New research shows why dental coverage without access still sends adults to the ER
When dental pain becomes unbearable, many adults turn to hospital emergency departments for relief. Emergency rooms are not designed to provide dental care though and they rarely resolve the underlying problem. Emergency department visits for dental pain cost roughly $1,600 per visit in rural areas and more than $2,500 in urban and suburban communities.
A newly published study in the Journal of Public Health Dentistry, sponsored by Delta Dental and led by researchers at Texas A&M University College of Dentistry, examines why adults continue to rely on emergency departments for dental pain. The findings point to a clear conclusion: coverage alone is not enough. Without comprehensive adult dental benefits and access to providers, people are left without meaningful care options.

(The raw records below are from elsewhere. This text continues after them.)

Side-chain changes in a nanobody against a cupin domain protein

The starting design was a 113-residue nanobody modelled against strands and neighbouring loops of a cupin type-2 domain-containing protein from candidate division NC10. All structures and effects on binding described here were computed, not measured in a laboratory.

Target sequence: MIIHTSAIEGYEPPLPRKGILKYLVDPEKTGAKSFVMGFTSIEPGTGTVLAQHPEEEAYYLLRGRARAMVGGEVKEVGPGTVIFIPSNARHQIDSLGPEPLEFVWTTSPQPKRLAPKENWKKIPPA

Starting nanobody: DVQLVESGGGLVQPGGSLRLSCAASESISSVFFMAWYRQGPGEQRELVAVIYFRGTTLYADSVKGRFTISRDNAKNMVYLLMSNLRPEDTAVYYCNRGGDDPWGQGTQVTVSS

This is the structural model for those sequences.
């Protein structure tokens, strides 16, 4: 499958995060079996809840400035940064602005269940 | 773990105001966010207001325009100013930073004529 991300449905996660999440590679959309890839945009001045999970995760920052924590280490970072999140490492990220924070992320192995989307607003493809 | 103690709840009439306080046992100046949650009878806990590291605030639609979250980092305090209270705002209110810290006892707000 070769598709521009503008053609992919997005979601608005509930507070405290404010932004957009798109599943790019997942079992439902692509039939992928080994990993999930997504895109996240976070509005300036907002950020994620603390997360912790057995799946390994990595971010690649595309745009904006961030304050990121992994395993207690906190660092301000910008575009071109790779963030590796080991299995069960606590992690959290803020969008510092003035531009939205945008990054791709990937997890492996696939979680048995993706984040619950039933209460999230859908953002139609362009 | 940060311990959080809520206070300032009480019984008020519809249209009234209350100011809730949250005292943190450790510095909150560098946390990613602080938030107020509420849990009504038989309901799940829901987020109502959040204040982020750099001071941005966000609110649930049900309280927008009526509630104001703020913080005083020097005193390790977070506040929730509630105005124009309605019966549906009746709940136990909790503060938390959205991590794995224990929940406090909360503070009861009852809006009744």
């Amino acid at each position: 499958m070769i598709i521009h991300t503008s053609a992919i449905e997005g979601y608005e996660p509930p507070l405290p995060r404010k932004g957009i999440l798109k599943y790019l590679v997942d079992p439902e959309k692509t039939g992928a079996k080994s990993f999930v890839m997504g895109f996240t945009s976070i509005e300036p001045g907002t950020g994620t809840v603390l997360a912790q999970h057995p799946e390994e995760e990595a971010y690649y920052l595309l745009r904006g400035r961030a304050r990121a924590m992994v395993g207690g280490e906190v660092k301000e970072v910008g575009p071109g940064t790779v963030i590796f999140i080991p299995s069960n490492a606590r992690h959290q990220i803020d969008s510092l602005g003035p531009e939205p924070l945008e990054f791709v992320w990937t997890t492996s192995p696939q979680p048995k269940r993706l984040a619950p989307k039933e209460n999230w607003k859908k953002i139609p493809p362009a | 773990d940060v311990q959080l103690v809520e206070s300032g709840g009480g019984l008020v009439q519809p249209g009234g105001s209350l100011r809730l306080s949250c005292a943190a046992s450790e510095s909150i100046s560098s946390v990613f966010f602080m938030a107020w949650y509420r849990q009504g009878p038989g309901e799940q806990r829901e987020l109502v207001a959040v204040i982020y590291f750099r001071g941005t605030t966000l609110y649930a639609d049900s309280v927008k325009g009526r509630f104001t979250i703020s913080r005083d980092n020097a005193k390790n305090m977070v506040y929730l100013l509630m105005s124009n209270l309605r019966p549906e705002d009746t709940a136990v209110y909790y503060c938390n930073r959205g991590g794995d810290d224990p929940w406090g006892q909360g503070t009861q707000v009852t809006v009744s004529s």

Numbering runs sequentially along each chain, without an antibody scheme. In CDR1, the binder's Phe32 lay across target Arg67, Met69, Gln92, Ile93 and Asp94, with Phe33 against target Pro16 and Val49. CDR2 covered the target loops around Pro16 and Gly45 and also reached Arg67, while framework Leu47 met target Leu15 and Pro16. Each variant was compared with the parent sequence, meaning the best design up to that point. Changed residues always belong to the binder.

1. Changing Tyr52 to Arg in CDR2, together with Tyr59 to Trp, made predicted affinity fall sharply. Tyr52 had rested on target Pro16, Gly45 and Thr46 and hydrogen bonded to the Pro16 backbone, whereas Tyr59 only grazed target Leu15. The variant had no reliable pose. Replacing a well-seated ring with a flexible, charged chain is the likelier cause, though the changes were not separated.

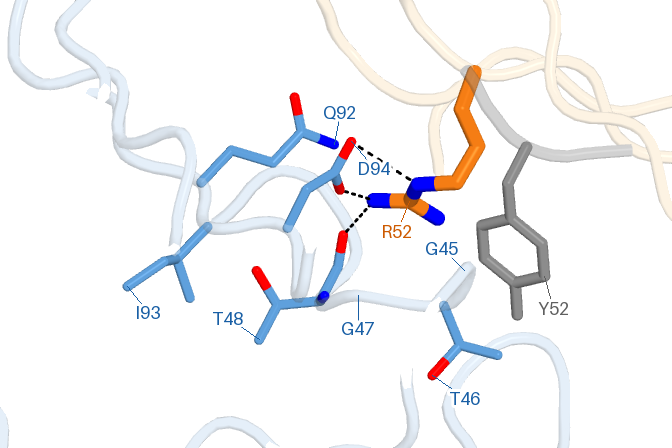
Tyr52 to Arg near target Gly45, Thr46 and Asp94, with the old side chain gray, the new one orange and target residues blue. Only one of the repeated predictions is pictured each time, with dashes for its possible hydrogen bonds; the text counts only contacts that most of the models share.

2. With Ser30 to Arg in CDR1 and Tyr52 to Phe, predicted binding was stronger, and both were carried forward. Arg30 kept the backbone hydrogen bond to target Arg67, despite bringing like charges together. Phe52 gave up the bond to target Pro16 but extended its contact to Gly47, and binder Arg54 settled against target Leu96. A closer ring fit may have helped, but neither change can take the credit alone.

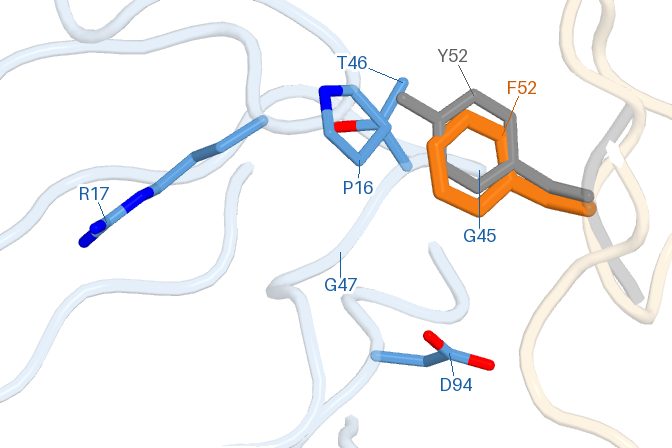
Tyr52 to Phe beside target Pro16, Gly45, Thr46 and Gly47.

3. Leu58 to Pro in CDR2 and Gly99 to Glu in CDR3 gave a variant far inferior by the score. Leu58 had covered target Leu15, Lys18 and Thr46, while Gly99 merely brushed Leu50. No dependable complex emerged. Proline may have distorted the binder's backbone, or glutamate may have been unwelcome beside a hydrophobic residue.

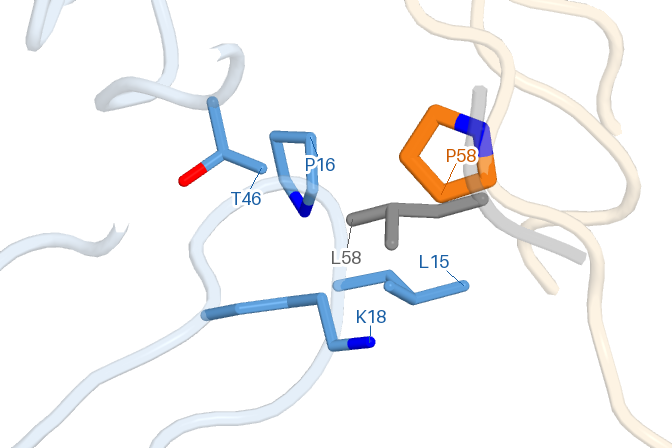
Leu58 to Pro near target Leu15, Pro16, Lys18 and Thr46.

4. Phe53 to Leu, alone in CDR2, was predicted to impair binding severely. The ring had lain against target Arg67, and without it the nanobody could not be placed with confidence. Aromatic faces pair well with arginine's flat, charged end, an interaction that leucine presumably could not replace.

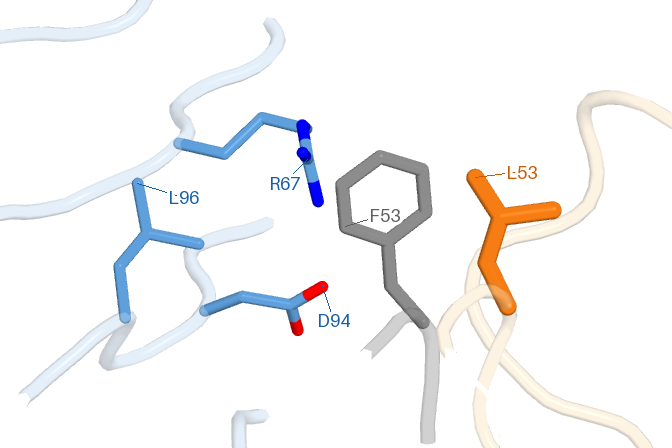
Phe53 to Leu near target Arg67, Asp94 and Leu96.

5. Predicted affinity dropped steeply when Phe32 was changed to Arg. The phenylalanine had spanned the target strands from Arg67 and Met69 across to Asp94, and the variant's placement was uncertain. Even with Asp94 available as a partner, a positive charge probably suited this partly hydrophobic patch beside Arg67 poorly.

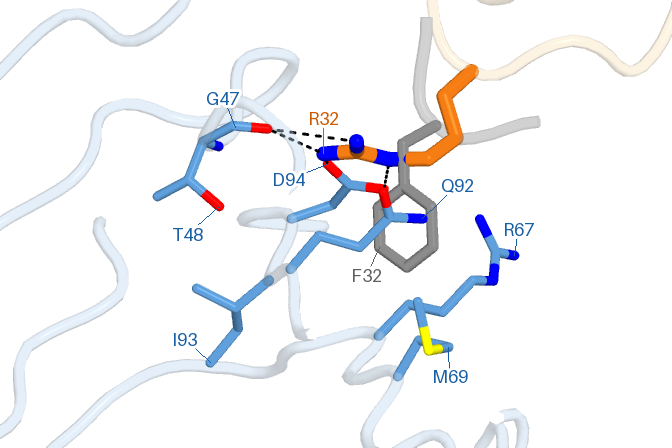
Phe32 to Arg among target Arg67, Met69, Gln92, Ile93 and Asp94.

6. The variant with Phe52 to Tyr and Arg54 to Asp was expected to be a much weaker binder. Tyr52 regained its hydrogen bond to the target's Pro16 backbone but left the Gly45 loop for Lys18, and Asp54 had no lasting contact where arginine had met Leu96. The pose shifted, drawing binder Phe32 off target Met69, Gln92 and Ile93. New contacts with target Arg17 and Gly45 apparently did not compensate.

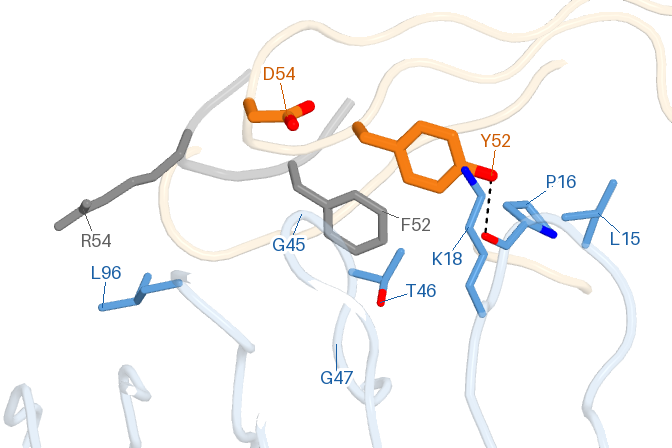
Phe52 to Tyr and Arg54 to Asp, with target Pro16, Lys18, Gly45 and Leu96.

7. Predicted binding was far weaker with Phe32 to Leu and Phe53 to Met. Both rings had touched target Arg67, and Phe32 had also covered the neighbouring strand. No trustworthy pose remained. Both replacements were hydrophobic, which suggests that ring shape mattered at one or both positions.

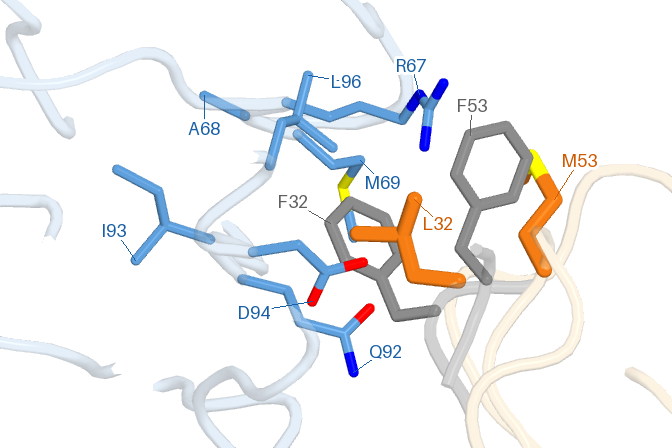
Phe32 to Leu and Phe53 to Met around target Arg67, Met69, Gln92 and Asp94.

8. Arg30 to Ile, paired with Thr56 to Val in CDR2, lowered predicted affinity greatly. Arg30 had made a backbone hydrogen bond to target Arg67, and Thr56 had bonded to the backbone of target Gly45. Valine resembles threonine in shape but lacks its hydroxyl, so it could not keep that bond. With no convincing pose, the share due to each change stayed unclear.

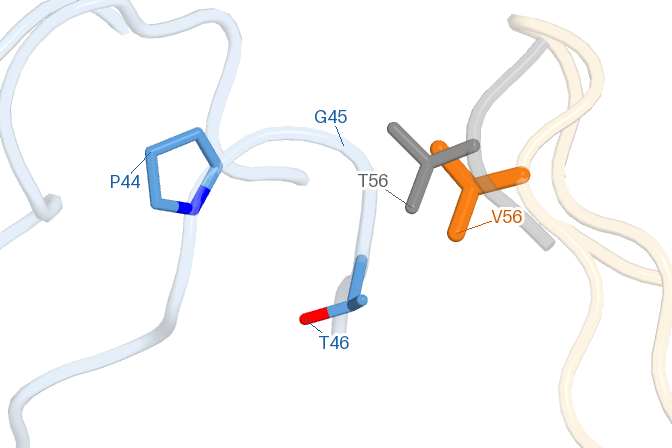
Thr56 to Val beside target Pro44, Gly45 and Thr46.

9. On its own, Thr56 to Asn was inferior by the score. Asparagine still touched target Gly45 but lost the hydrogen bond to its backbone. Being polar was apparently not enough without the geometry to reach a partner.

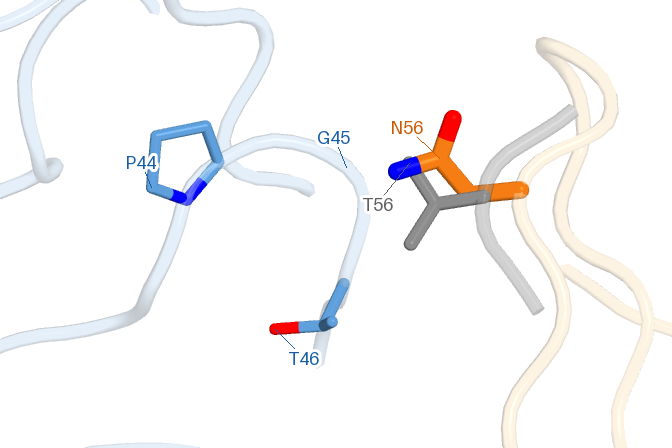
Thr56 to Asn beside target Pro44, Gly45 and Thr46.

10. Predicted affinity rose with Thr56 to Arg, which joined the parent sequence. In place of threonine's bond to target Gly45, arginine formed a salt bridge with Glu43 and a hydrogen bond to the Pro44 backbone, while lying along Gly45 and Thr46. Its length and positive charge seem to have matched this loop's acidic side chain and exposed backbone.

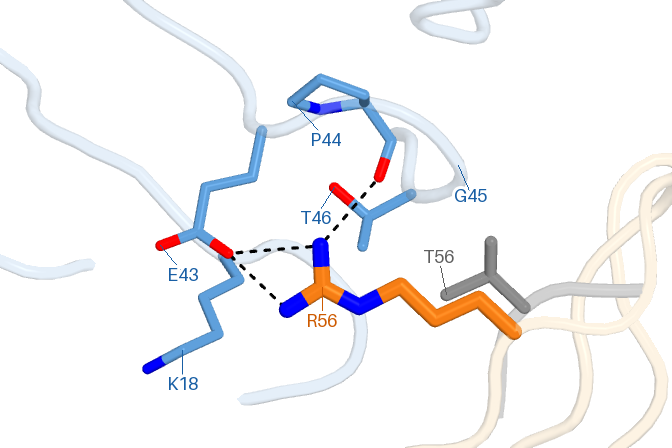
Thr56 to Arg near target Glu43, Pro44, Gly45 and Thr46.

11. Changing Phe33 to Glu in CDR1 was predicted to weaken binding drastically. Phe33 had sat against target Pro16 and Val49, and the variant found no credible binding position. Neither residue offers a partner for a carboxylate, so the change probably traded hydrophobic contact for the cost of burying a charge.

Emergency rooms are filling a dental care gap
The study analyzed emergency department visits for non‑traumatic dental conditions, such as tooth decay, infections, and abscesses, conditions that can typically be prevented or treated in a dental office. For many adults, especially those living in rural communities, the emergency department becomes the only option when dental care is unavailable. For individuals who have always had access to preventive dental care, this reality can be difficult to imagine, yet it reflects persistent gaps in coverage, provider availability, and access to routine services.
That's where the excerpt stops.